The corner is the geometrical figure lying on the plane which is formed by two beams proceeding from a uniform point. The size of a corner is measured differently: in a-degree measure, in radians and also several other, less widespread ways. Adjacent corners are such which have the general top and also one general beam. Two other beams of adjacent corners form the developed corner, that is lie on a straight line and do not coincide.
As the sum of two adjacent corners is always 180 degrees, it is possible to find without effort one of them if the second is known. For example, if the first corner is equal to 60 degrees then adjacent to it the corner in 120 degrees is. It is one of the main properties of adjacent corners.
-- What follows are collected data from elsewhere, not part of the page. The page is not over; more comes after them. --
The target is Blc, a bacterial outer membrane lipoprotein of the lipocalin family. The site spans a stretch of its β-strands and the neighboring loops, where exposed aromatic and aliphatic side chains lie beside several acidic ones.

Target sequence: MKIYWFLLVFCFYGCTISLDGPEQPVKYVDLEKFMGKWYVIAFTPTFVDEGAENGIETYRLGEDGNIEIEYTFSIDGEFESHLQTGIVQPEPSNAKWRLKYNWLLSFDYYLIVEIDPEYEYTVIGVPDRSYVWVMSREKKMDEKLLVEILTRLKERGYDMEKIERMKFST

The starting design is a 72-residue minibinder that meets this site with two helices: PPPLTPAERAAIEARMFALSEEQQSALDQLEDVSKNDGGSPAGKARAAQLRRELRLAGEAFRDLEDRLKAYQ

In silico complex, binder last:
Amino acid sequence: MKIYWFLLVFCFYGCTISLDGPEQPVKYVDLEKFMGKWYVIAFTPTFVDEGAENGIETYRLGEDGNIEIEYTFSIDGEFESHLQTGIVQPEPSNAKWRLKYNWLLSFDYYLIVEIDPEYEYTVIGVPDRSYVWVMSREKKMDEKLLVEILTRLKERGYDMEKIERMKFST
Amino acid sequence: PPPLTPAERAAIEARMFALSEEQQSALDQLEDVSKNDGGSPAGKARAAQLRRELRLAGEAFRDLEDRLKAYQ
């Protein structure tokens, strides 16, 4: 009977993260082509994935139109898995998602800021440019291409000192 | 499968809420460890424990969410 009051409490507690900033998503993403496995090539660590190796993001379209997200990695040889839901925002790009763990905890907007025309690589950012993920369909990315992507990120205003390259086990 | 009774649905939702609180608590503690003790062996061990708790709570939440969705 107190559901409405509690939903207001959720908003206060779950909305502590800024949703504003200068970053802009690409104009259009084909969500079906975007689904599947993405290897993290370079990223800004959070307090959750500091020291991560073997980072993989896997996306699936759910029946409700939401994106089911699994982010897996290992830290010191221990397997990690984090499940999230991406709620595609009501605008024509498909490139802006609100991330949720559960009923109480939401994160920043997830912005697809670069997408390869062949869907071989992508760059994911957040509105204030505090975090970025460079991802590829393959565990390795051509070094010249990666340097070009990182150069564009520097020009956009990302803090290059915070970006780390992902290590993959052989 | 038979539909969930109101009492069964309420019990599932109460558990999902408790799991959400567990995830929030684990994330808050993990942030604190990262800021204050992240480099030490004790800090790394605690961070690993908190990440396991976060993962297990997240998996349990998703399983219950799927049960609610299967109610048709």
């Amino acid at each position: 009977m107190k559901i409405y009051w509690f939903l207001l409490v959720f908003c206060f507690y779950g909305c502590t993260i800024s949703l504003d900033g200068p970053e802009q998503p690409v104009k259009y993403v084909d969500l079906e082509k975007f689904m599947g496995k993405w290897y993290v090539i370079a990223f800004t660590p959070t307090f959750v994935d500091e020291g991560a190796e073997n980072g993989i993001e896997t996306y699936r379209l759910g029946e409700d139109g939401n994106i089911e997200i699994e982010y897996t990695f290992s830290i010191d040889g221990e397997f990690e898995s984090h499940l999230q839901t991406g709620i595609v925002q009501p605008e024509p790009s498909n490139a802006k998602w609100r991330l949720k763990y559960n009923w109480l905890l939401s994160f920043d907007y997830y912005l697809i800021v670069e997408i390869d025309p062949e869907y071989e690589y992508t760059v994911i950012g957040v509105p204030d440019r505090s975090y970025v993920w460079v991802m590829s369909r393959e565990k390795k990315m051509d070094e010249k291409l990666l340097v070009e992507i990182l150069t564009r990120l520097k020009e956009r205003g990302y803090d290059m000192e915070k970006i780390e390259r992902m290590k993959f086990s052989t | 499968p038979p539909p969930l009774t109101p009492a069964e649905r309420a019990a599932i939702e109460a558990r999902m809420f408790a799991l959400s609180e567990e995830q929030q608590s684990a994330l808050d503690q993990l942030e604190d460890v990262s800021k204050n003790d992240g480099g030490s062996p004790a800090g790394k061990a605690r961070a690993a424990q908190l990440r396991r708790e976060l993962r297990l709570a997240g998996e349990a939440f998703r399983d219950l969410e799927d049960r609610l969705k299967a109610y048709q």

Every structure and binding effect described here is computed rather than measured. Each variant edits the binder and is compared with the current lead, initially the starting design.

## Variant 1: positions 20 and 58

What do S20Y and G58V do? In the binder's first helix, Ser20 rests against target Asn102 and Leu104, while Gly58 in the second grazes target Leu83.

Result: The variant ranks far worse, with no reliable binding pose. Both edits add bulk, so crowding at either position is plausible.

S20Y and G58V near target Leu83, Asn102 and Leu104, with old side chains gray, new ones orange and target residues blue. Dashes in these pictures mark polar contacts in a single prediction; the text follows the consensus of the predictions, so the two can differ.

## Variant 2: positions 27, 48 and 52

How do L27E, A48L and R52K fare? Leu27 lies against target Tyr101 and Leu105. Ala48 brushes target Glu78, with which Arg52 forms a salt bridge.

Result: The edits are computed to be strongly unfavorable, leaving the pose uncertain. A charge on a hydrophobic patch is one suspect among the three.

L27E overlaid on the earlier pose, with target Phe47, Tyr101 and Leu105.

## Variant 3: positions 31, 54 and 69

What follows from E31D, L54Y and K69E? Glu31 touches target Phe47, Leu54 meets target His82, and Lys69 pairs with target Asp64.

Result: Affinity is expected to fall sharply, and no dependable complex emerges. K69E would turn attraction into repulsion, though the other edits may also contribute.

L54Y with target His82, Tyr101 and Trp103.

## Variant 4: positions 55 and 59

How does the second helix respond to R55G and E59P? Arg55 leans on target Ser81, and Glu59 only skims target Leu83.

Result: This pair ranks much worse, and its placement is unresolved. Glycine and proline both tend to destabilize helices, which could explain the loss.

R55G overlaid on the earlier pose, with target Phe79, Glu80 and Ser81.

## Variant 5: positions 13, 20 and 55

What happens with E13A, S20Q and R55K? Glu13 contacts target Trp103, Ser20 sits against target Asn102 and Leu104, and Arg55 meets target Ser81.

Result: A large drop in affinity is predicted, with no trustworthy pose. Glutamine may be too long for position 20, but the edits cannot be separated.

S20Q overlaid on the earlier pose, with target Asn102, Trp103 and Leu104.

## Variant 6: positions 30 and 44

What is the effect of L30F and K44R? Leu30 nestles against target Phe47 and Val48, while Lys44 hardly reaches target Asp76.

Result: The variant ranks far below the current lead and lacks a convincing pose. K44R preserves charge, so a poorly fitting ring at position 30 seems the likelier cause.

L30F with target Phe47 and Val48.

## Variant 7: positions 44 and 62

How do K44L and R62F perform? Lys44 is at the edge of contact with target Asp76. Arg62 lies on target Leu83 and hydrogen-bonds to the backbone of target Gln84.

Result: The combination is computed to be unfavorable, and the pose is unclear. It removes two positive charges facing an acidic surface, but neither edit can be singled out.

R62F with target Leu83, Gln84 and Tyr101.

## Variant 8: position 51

There is a theorem proving it. If there are two adjacent corners, then one of beams is the general for them, and two others, according to definition, form the developed corner. The-degree measure of the developed corner makes 180 degrees therefore the sum of the corners forming it is also equal to 180 degrees. The theorem is proved. From this property there are investigations. If two corners at the same time are both adjacent, and equal, then they are straight lines. If one of adjacent corners is direct, that is makes 90 degrees, then other corner of a straight line too. If one of adjacent corners sharp, then another is stupid. Similarly, if one of corners stupid, then the second, respectively, is sharp. The acute angle is such which-degree measure is less than 90 degrees, but it is more than 0. The obtuse angle has a-degree measure more than 90 degrees, but less than 180. Other property of adjacent corners is formulated so: if two corners are equal, then the corners adjacent to them are also equal. It means that if there are two corners for which-degree measure coincides (for example, it makes 50 degrees) and at the same time each of them has an adjacent corner, then values of these adjacent corners coincide too (their-degree measure will be equal in an example to 130 degrees).